##### DATA LISTING #####

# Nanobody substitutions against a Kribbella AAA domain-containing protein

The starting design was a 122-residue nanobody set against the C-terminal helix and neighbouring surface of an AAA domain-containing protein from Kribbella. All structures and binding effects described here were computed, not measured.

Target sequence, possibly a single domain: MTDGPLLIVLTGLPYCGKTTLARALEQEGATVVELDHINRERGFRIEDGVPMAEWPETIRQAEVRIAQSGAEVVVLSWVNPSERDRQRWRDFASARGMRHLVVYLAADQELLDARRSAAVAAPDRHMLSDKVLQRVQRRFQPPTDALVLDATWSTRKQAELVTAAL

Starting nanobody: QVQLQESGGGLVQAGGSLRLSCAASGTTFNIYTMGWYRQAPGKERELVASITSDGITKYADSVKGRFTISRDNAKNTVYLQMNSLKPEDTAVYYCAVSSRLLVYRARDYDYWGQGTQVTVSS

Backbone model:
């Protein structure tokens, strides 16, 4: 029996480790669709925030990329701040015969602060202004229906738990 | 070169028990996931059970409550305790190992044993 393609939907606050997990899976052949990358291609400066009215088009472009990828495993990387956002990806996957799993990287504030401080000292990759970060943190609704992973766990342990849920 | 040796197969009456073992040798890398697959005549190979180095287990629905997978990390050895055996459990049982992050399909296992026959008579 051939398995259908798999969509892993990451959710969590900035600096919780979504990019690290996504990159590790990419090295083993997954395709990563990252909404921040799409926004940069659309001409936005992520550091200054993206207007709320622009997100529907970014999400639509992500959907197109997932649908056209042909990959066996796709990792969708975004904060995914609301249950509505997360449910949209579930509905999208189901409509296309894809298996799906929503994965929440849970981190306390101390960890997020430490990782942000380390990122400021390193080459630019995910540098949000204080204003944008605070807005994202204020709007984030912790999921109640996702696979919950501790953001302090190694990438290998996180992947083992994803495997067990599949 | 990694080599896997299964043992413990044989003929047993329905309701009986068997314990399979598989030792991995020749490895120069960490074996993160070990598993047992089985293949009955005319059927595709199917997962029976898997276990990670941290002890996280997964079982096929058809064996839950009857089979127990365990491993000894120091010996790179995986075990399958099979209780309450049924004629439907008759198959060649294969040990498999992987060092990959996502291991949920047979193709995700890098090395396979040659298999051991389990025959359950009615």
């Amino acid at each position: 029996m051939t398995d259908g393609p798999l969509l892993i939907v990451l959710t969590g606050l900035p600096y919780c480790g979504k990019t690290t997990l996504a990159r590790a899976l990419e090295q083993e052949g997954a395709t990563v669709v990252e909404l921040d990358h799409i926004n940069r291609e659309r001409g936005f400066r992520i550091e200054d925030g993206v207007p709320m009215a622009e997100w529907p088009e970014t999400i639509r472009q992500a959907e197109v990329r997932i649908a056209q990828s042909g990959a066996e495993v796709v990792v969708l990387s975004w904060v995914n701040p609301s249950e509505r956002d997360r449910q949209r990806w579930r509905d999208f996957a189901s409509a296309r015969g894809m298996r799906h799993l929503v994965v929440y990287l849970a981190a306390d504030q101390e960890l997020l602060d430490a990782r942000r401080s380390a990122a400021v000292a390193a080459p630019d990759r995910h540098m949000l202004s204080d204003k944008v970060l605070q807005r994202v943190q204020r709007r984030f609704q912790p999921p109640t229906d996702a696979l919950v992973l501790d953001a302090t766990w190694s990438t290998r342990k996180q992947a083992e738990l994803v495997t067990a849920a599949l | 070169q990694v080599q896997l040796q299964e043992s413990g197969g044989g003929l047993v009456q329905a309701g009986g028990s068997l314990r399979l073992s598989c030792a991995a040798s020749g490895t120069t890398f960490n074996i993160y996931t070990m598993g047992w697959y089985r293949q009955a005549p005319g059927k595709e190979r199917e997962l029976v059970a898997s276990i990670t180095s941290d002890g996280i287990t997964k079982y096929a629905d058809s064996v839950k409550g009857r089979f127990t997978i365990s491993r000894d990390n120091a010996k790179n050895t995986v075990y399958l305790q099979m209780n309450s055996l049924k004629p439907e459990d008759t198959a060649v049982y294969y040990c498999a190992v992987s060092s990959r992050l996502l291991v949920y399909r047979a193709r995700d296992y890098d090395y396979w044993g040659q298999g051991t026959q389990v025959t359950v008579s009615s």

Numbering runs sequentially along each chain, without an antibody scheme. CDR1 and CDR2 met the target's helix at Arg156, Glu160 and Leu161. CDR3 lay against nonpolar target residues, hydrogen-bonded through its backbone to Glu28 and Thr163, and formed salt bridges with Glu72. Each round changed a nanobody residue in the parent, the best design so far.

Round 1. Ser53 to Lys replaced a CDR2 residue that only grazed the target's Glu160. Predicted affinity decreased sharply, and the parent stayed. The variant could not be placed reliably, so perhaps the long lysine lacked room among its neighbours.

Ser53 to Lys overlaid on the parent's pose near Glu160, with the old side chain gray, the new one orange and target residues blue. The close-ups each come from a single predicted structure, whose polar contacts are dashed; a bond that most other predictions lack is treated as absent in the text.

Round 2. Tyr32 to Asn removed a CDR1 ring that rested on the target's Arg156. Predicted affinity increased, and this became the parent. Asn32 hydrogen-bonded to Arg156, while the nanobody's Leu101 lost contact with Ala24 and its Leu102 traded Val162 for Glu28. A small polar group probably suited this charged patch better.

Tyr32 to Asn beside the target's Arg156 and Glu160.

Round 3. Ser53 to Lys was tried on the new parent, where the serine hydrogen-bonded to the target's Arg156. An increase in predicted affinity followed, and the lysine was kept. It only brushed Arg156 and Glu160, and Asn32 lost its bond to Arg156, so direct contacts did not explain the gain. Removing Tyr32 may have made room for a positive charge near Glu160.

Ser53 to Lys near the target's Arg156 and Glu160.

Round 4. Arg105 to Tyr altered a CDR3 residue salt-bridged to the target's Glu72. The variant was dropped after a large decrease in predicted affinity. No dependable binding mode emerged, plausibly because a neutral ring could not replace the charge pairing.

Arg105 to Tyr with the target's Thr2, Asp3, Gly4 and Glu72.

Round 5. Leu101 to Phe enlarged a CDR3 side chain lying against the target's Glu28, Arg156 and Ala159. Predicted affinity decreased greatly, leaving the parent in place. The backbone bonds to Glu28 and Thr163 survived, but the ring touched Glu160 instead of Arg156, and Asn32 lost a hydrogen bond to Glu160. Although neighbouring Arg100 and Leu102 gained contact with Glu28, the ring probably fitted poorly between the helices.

#####

REQUIRED WORK: Return every line of the listing above where "containing" appears.

ANSWER FOR THE TASK:
# Nanobody substitutions against a Kribbella AAA domain-containing protein
The starting design was a 122-residue nanobody set against the C-terminal helix and neighbouring surface of an AAA domain-containing protein from Kribbella. All structures and binding effects described here were computed, not measured.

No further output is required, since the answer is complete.